■ EXERCISE REQUIREMENTS: Stopping right after the line with "## Candidate 1", please reproduce the material below exactly from its first line.
···
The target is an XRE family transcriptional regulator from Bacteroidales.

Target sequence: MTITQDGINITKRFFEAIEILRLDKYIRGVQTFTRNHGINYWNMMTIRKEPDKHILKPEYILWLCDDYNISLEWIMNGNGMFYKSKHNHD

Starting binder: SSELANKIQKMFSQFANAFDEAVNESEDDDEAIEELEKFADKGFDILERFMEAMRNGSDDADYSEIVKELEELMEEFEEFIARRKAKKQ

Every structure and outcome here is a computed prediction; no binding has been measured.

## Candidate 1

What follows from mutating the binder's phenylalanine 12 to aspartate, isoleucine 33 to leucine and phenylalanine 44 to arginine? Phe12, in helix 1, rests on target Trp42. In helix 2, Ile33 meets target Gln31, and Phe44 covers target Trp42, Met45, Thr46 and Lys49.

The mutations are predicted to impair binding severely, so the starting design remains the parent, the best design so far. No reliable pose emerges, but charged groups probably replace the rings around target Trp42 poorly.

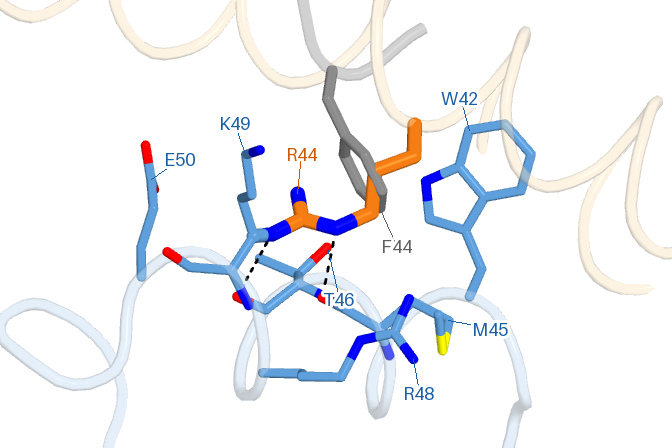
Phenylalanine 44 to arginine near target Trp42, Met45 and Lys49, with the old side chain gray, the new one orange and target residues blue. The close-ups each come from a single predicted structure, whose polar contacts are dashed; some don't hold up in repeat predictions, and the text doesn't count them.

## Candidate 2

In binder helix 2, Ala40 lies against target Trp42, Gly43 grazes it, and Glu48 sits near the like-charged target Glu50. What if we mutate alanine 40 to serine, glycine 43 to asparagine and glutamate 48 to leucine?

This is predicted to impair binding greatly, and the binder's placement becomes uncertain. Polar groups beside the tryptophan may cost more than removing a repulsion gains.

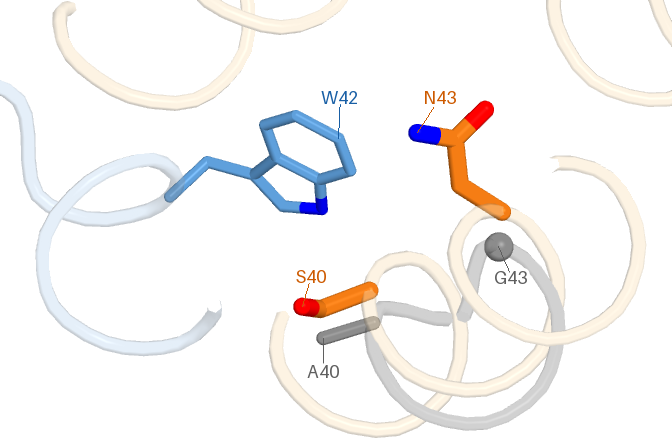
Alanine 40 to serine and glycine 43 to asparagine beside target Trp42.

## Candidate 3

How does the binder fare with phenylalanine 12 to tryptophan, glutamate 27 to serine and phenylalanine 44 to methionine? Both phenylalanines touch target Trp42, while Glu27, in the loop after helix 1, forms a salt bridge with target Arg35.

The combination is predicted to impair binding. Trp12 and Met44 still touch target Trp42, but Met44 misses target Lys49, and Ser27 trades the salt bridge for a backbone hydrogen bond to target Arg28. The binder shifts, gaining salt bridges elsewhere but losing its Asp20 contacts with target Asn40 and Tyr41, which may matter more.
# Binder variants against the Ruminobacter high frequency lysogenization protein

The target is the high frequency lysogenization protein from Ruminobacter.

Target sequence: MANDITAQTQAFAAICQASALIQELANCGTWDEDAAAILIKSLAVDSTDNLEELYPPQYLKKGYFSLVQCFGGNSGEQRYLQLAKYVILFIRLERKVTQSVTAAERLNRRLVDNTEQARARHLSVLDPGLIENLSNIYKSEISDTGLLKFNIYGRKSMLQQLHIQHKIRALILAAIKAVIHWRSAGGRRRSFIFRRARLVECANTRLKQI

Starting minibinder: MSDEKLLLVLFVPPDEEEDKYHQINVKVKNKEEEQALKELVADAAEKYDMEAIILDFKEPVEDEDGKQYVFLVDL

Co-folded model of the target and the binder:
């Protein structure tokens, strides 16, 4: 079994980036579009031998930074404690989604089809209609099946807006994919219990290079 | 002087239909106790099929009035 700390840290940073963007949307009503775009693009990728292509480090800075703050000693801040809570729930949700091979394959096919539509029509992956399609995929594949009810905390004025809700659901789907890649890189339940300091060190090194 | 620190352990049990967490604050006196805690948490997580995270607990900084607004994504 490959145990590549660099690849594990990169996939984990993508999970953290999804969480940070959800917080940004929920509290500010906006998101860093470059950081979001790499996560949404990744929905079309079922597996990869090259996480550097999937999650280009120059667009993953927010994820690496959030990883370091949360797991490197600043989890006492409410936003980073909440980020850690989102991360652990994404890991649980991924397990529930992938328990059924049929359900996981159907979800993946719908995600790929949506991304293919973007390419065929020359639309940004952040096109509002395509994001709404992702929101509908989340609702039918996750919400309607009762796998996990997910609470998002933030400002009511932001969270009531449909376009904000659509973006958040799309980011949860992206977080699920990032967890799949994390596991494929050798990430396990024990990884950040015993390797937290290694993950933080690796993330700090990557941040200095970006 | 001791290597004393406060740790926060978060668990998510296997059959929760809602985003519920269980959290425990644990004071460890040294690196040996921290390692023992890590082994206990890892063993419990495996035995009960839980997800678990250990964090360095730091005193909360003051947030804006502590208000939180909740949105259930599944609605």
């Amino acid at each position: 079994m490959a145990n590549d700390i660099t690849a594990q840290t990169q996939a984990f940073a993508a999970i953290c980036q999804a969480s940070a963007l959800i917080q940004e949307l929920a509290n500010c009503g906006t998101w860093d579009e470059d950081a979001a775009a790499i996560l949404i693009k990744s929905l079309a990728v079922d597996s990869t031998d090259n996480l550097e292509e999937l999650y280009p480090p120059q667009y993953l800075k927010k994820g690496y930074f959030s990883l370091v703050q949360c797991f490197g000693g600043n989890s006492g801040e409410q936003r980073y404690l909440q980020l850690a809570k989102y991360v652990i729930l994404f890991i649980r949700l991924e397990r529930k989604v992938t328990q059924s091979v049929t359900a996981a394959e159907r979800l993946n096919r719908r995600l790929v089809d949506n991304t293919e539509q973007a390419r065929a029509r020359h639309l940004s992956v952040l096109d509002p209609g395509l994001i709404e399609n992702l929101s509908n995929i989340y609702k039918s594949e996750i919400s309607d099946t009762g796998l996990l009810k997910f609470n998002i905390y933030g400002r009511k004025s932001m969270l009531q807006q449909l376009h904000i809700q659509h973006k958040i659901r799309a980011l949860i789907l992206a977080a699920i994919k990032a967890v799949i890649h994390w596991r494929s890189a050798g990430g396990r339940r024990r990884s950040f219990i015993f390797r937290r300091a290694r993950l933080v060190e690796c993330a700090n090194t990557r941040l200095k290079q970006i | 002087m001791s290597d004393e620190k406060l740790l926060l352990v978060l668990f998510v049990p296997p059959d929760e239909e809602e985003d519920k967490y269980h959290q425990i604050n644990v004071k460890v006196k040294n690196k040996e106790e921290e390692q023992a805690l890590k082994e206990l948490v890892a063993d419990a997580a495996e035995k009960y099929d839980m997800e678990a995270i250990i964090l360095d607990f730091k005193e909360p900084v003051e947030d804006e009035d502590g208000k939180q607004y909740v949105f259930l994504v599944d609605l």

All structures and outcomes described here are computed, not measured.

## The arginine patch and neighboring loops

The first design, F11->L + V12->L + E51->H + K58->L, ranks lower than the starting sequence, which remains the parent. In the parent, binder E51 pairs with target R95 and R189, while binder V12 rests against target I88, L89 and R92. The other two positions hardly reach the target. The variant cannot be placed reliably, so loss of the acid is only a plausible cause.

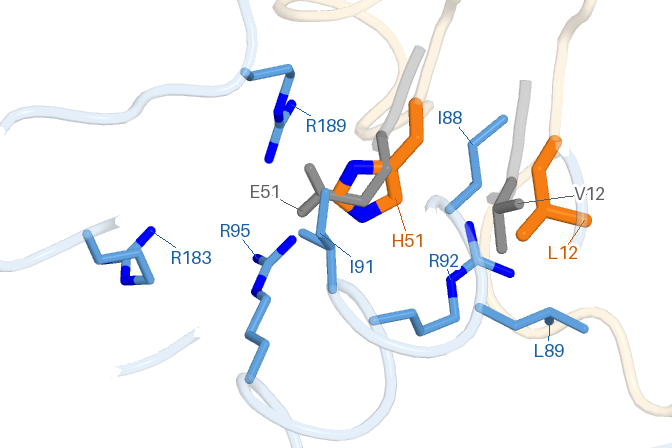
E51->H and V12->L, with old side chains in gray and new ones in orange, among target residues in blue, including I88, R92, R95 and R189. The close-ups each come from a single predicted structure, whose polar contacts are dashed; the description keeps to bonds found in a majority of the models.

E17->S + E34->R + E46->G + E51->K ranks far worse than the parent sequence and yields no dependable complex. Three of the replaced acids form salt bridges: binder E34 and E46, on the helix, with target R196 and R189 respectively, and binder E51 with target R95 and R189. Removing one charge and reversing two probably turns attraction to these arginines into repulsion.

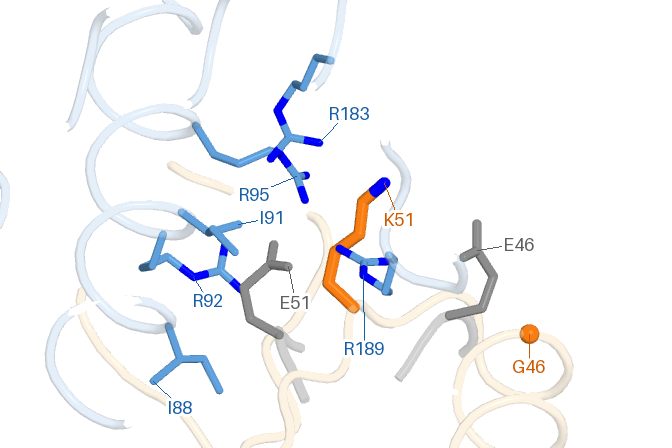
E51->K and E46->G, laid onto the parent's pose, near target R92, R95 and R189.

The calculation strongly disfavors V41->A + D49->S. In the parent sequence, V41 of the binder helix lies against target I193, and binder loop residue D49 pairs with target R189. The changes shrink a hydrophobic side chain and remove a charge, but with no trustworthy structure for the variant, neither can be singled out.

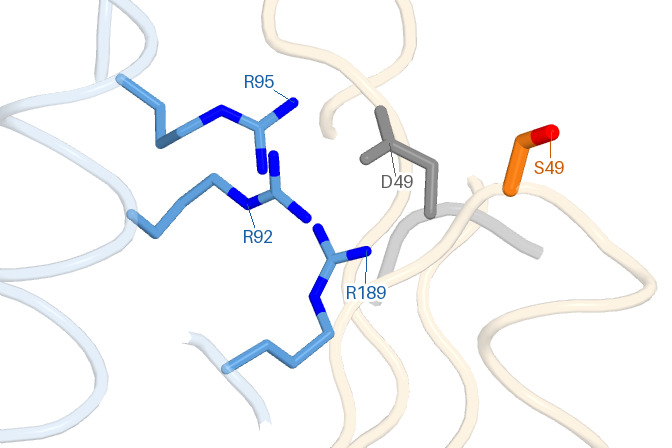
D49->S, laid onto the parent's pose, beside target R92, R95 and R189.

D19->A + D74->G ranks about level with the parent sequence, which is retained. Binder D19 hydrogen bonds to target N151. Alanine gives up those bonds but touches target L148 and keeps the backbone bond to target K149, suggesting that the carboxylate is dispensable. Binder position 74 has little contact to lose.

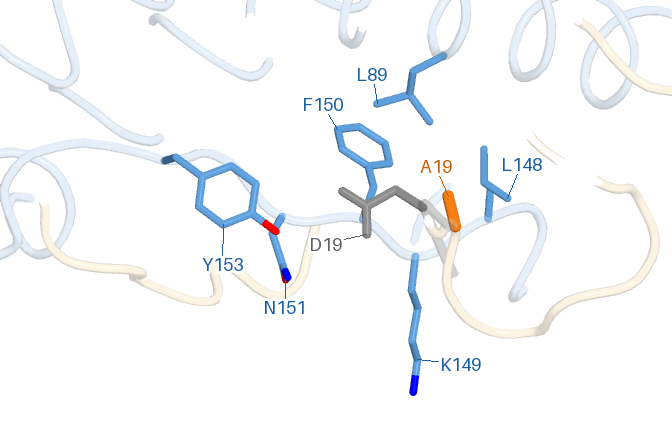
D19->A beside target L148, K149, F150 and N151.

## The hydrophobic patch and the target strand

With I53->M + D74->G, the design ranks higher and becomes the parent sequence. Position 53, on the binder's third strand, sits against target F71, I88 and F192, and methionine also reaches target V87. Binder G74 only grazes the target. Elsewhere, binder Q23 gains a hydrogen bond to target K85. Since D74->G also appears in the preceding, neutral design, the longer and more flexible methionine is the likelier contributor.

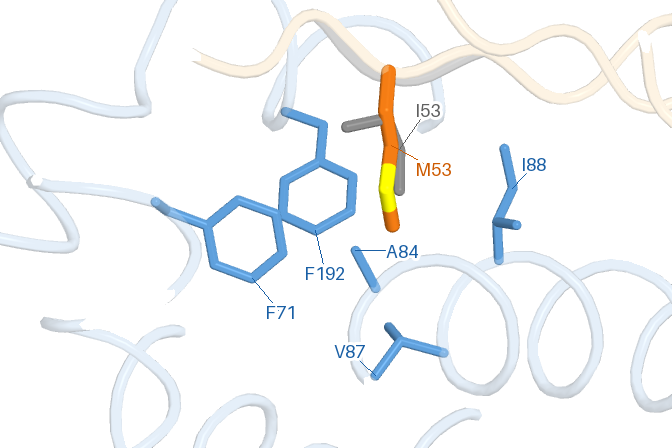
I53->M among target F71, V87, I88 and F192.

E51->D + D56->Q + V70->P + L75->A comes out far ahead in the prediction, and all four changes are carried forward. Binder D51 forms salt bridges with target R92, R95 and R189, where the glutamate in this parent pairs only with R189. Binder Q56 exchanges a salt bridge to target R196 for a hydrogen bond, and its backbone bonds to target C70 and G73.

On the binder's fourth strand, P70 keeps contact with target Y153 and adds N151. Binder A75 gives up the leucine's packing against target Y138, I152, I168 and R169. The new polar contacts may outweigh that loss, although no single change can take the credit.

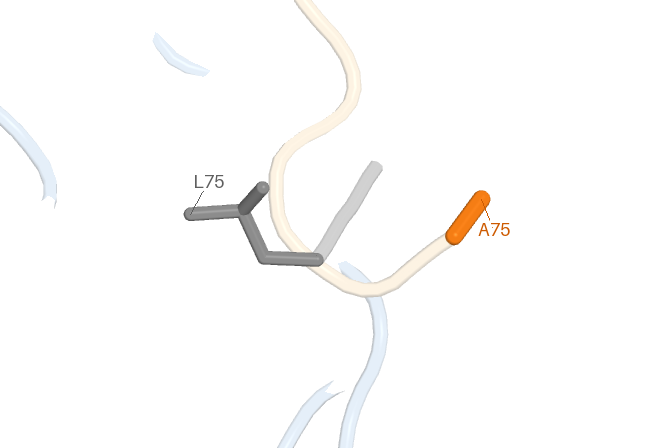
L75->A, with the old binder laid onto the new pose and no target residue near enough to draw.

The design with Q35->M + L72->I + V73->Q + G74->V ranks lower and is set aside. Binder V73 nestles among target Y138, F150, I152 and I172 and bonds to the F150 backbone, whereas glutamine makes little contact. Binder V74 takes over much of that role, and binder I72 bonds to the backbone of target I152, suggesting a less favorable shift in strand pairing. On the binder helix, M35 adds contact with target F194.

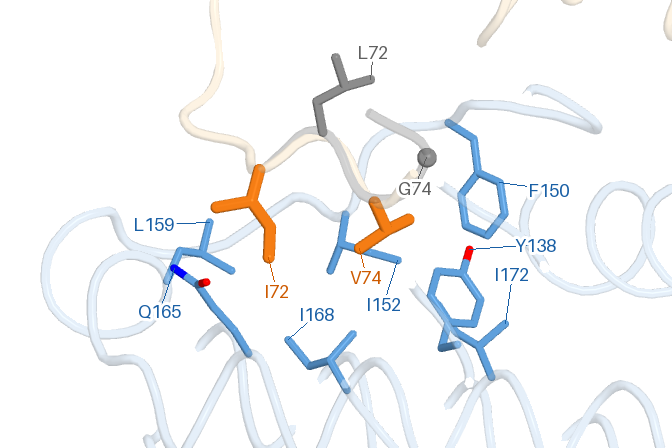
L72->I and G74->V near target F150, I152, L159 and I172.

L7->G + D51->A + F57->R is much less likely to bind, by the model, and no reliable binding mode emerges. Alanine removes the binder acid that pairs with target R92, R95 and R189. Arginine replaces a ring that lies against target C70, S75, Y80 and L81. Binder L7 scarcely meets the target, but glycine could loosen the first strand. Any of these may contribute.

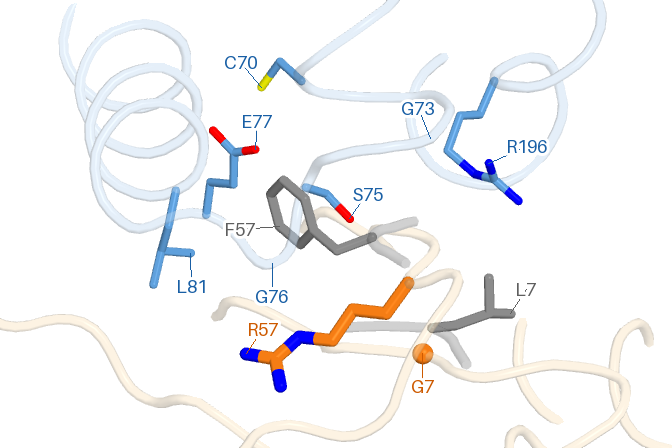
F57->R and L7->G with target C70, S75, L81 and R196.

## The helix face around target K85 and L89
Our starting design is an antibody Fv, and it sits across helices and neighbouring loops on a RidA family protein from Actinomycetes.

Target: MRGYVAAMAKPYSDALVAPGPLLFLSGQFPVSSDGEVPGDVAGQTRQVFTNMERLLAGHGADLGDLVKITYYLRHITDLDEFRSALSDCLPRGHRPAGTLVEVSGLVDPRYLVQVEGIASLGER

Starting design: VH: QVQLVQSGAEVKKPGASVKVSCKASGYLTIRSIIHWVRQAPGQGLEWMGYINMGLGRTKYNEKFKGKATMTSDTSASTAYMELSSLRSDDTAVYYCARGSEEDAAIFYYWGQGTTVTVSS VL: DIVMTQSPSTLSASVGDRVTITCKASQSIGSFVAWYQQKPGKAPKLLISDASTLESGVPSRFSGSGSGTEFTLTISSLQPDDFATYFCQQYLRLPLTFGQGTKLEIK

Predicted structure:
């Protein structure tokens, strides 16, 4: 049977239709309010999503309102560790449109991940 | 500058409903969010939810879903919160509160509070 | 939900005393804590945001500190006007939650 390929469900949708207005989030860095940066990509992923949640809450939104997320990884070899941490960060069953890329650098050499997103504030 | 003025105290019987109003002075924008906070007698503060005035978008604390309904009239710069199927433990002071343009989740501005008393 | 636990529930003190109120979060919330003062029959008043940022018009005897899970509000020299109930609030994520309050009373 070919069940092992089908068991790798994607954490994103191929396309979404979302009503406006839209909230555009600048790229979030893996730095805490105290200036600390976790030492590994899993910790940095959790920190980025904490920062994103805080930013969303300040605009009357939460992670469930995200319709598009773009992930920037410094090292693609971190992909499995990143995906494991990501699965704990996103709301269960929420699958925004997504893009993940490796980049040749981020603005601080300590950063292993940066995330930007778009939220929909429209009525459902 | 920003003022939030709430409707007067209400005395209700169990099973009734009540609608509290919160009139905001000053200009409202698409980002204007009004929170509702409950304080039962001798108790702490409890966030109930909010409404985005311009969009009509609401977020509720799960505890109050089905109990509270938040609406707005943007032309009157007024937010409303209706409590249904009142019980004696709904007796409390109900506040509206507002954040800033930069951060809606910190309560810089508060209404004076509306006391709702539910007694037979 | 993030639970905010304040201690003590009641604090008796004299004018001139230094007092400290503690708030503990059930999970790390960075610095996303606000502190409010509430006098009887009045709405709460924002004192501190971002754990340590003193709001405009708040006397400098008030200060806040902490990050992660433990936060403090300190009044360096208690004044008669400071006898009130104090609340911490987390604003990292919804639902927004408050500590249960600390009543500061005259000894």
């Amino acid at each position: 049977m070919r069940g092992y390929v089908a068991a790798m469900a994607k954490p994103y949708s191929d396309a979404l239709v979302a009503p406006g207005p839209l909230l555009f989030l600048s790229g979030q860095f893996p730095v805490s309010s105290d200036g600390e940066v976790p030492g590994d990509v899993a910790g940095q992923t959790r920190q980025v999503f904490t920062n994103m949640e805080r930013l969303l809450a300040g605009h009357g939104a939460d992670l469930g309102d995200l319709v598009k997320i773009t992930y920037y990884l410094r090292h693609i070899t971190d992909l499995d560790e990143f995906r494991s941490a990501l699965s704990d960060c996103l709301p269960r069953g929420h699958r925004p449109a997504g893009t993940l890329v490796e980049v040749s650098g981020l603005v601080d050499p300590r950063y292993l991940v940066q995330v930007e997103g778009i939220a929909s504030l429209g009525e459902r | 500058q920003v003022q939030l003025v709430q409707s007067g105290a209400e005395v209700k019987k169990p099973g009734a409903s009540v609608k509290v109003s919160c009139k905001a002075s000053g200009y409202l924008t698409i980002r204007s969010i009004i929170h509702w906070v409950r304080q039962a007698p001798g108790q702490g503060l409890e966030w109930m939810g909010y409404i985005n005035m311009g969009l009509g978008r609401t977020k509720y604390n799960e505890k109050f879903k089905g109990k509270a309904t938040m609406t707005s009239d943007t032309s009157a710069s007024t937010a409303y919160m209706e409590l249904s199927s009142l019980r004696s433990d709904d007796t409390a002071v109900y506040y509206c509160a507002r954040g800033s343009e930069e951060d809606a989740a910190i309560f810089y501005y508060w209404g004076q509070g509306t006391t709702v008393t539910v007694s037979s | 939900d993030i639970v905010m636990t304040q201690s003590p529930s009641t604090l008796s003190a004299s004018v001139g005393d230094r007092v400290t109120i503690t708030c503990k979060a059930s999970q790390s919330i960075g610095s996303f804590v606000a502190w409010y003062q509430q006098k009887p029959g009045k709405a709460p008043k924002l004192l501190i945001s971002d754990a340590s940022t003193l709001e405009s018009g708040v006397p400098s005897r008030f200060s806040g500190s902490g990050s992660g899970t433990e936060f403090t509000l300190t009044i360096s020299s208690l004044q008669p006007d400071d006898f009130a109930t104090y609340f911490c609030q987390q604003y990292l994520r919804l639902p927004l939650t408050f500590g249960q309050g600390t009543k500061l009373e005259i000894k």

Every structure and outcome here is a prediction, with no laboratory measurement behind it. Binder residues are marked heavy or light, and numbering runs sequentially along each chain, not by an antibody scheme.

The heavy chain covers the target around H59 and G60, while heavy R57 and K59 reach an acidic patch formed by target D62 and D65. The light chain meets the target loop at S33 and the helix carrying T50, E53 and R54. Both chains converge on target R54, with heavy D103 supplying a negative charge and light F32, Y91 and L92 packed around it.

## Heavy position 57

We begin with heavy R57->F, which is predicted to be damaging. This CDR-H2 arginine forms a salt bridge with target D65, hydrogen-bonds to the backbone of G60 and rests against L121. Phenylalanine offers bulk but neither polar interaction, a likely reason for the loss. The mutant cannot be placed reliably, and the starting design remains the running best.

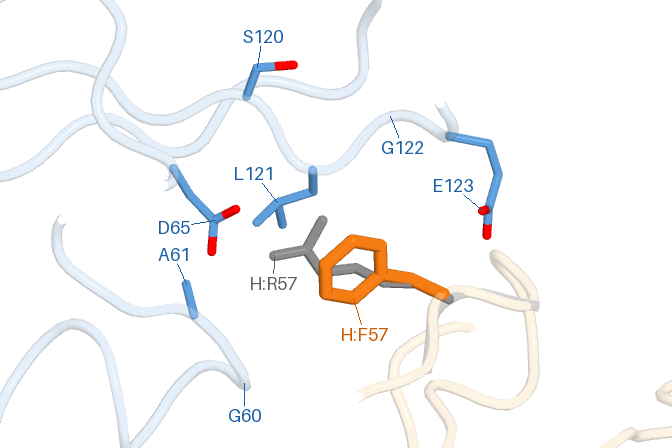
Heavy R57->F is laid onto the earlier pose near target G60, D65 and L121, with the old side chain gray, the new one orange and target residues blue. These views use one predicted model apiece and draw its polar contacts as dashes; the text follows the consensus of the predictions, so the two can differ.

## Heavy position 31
···
■ YOUR SOLUTION:
The target is an XRE family transcriptional regulator from Bacteroidales.

Target sequence: MTITQDGINITKRFFEAIEILRLDKYIRGVQTFTRNHGINYWNMMTIRKEPDKHILKPEYILWLCDDYNISLEWIMNGNGMFYKSKHNHD

Starting binder: SSELANKIQKMFSQFANAFDEAVNESEDDDEAIEELEKFADKGFDILERFMEAMRNGSDDADYSEIVKELEELMEEFEEFIARRKAKKQ

Every structure and outcome here is a computed prediction; no binding has been measured.

## Candidate 1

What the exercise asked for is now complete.